FIG. 4 also shows yet another exemplary circuit of the comparison circuit 104. In this embodiment, the comparison circuit 104 comprises an error amplifier circuit 110 and a first voltage comparison circuit 111. The error amplifier circuit 110 is configured to receive the second voltage feedback signal Vrfb and a reference voltage signal Vref, and generate an error amplifier signal Vc based on the second voltage feedback signal Vrfb and the reference voltage signal Vref. The first voltage comparison circuit 111 is configured to receive the error amplifier signal Vc at one input and receive the first voltage feedback signal Vlfb and a current sensing signal Visen_bk at another input. The current sensing signal Visen_bk is indicative of a current flowing through the fifth inductor L5. The first voltage comparison circuit 111 is further configured to generate a single pulse signal Vshot for regulating the output voltage based on the error amplifier signal Vc, the current sensing signal Visen_bk, and the first voltage feedback signal Vlfb.

In the embodiment of FIG. 4, the logic circuit 106 is schematically illustrated as an RS flip-flop, which comprises a set terminal S configured to receive the single pulse signal Vshot and a reset terminal R configured to receive the fixed time control signal Tc. Based on the single pulse signal Vshot and the fixed time control signal Tc, the RS flip-flop provides the switch control signal Ctrl at its output terminal Q. In the embodiment of FIG. 4, the control circuit for generating the switch control signal Ctrl is shown for illustrative purposes only. The persons of ordinary skill in the art would have been aware that another control circuit may be similarly provided to control switches S5 to S8 of the BUCK-BOOST circuit. This section is omitted in this application document for clarity and conciseness.

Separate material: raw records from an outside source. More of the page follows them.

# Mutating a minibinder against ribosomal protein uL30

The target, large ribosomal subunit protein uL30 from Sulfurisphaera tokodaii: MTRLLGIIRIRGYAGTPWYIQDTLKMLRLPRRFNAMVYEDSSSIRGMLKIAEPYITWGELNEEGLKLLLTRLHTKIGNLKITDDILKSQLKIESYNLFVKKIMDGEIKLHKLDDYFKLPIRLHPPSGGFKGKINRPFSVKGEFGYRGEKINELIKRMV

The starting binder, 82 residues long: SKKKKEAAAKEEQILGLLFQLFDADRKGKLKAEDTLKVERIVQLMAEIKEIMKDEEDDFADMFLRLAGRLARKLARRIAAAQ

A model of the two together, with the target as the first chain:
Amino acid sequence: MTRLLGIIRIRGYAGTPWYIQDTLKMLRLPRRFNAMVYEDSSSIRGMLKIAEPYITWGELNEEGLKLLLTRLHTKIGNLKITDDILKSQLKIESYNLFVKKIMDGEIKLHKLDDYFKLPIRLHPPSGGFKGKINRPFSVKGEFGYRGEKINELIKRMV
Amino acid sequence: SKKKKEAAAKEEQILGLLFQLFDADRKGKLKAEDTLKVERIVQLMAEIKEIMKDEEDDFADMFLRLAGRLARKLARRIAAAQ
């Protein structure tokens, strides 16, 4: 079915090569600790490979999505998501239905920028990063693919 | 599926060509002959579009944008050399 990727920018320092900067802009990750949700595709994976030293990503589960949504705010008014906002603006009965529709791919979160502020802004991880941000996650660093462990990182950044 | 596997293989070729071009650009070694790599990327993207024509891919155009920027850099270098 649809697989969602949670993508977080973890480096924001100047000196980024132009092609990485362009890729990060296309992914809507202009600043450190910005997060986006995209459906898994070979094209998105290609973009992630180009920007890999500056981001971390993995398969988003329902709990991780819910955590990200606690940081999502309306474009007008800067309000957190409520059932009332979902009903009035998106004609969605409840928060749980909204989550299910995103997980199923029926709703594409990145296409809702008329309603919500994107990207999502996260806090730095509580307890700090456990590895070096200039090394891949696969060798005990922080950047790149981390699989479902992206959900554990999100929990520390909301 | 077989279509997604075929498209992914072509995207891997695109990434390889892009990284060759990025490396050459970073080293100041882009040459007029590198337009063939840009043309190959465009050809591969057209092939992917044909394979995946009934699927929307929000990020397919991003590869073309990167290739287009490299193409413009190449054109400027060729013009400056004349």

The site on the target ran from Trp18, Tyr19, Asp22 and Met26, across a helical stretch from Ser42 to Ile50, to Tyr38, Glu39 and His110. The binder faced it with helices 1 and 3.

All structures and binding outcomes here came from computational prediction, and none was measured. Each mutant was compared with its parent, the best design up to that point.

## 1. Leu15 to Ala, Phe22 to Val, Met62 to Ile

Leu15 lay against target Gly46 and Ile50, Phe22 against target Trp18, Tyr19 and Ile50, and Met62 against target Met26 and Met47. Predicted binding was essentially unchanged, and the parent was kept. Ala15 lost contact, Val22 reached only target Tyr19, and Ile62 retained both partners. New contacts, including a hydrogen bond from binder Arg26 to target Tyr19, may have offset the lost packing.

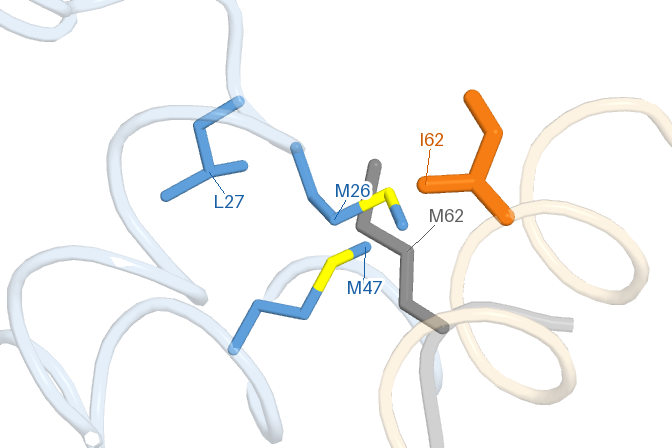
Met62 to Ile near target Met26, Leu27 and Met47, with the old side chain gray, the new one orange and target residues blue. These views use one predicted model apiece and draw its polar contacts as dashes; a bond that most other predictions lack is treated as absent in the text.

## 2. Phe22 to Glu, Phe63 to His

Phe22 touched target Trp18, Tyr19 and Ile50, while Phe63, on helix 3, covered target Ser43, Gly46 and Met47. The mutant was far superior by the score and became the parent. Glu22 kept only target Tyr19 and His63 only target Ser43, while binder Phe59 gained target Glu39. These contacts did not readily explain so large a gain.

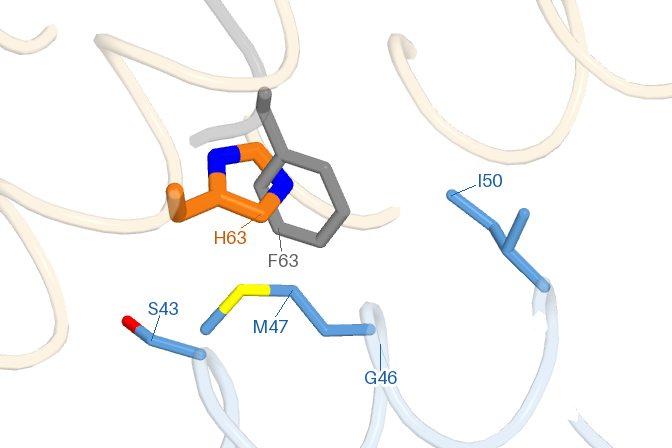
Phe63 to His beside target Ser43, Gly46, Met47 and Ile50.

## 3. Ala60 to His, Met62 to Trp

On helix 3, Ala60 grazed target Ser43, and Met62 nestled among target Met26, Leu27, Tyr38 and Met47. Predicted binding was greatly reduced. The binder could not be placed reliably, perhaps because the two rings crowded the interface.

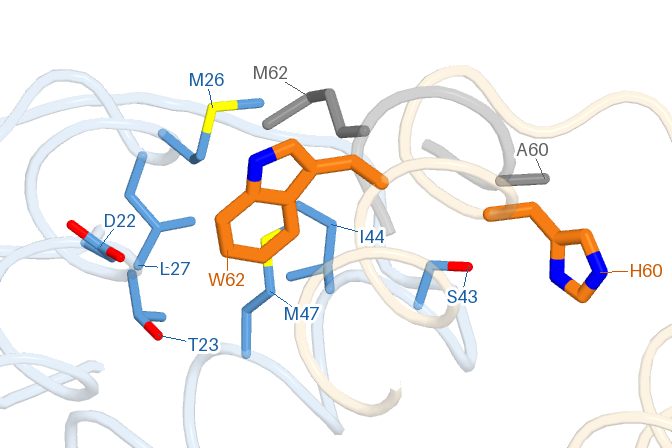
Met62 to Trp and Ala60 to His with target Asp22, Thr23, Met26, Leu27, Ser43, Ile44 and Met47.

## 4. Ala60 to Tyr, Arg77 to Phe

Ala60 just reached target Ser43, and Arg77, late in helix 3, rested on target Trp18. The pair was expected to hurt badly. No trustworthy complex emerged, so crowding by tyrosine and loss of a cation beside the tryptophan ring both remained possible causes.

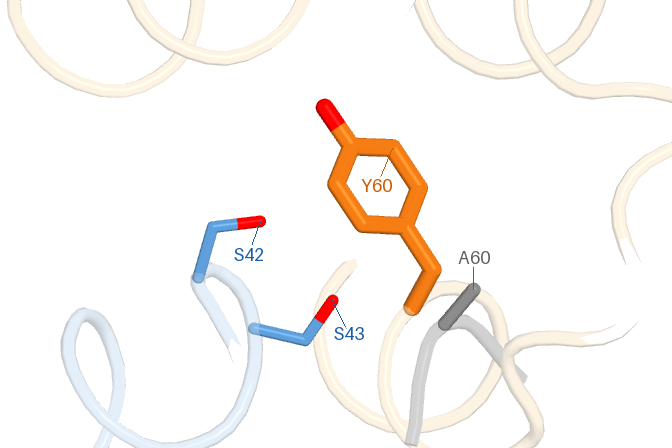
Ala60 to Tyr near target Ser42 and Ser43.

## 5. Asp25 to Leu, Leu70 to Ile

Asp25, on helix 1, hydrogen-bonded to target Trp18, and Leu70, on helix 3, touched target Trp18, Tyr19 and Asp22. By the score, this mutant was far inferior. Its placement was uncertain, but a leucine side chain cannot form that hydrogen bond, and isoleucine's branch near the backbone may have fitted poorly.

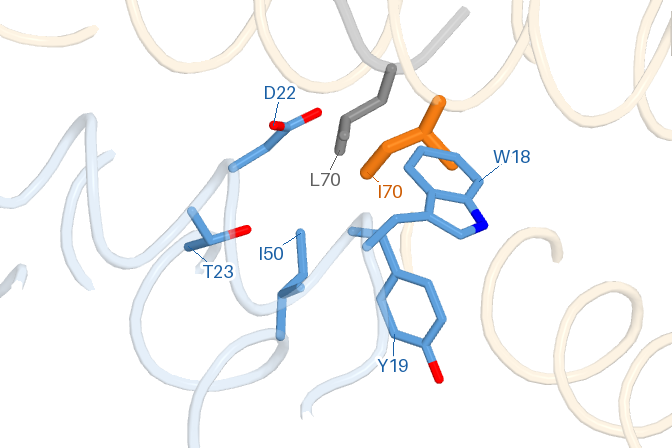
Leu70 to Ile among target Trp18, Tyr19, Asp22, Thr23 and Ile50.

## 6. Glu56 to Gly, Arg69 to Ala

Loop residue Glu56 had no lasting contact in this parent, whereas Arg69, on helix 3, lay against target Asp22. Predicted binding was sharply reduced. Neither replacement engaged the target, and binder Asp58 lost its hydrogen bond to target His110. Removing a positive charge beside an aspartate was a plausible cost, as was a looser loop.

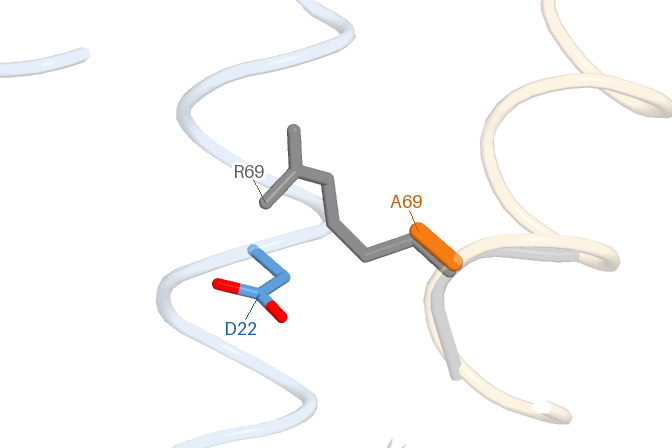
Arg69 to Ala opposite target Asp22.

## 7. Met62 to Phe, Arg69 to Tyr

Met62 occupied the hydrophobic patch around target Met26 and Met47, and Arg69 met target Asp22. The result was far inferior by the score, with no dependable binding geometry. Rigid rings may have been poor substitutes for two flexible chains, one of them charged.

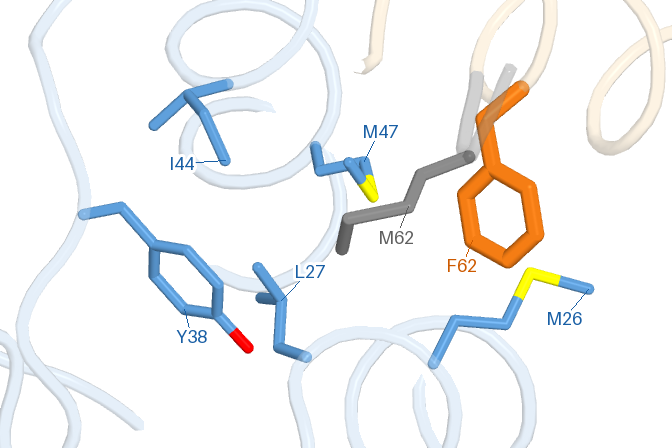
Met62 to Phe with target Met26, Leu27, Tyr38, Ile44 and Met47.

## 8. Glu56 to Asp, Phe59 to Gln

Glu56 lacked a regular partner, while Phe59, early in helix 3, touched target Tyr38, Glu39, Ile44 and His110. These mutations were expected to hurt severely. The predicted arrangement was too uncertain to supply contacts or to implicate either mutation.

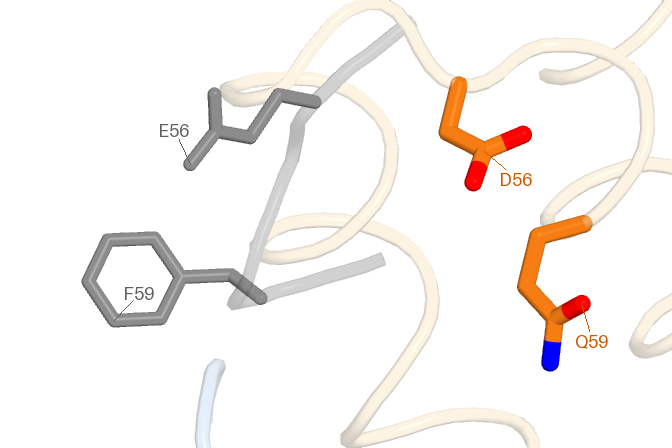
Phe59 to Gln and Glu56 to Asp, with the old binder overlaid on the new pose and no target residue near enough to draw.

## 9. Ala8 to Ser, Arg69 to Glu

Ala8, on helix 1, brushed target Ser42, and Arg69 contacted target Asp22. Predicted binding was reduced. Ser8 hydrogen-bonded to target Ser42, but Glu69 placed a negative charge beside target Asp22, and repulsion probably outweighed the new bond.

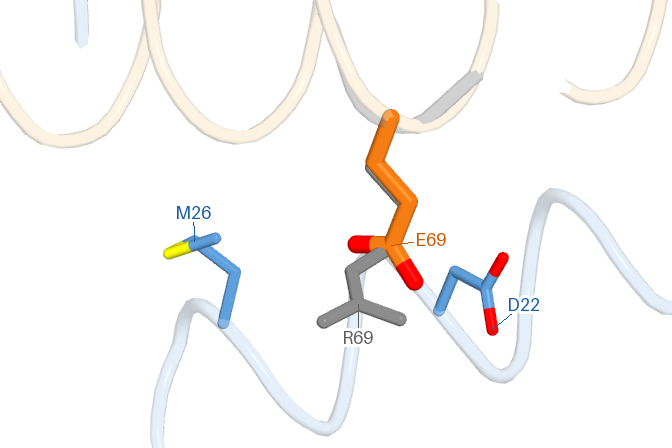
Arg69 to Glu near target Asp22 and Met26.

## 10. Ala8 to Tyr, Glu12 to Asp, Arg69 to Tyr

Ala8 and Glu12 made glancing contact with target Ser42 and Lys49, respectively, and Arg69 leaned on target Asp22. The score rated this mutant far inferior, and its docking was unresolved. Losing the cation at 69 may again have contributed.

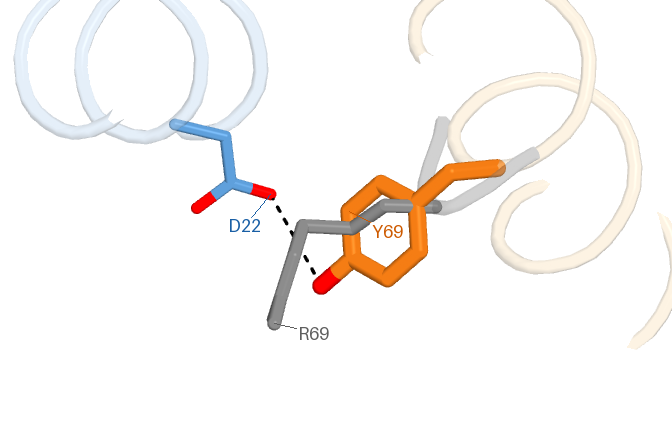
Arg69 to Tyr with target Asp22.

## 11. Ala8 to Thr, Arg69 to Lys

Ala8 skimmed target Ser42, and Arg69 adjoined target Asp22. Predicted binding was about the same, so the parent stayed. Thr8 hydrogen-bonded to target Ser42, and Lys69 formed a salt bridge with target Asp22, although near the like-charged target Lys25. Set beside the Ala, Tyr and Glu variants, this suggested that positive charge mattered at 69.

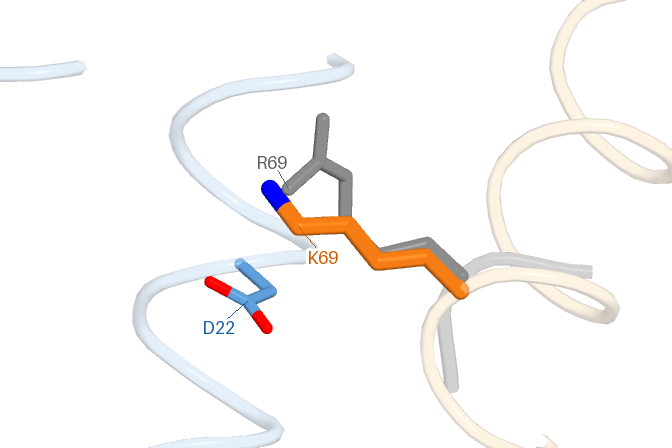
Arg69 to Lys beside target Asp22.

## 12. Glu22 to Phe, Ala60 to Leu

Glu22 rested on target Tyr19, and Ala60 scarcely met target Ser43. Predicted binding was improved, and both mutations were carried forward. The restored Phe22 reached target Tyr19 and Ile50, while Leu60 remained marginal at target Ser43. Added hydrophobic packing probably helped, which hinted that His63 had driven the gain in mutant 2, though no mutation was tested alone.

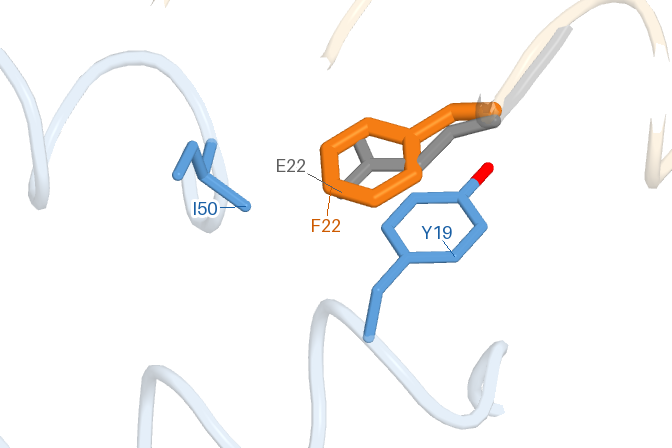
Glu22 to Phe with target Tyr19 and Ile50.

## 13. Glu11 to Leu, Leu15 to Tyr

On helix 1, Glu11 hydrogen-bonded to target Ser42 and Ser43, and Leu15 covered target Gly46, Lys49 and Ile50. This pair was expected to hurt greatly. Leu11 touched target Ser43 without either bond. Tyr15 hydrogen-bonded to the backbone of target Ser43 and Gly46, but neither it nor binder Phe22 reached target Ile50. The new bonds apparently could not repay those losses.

In FIG. 4, the BUCK-BOOST circuit is configured to be coupled to the downstream circuit 102 via the first power rail 107. In another embodiment, the BUCK-BOOST circuit may also be coupled to similar downstream circuits 102 as shown in FIG. 2, and FIG. 3, or other similar downstream circuits not shown. In FIG. 4, in order to generate the switch control signal Ctrl of the BUCK-BOOST circuit, the single pulse signal Vshot involved in generating the switch control signal Ctrl is provided by the comparison circuit 104 shown in FIG. 4. In another embodiment, the single pulse signal Vshot may also be provided by similar comparison circuits 104 as shown in FIG. 2, and FIG. 3, or other similar comparison circuits not shown.

While the present invention has been described with reference to several typical embodiments, it should be appreciated that the terms which have been used are words of description and illustration, rather than words of limitation. Since the present invention can be embodied in many forms without departing from the spirit or essence of the invention, it should be appreciated that the above embodiments are not limited to any of the forenamed details, but should be explained broadly within the spirit and scope defined by the appended claims, therefore, all changes and modifications that come within the scope of the claims or their equivalents are intended to be covered by the appended claims.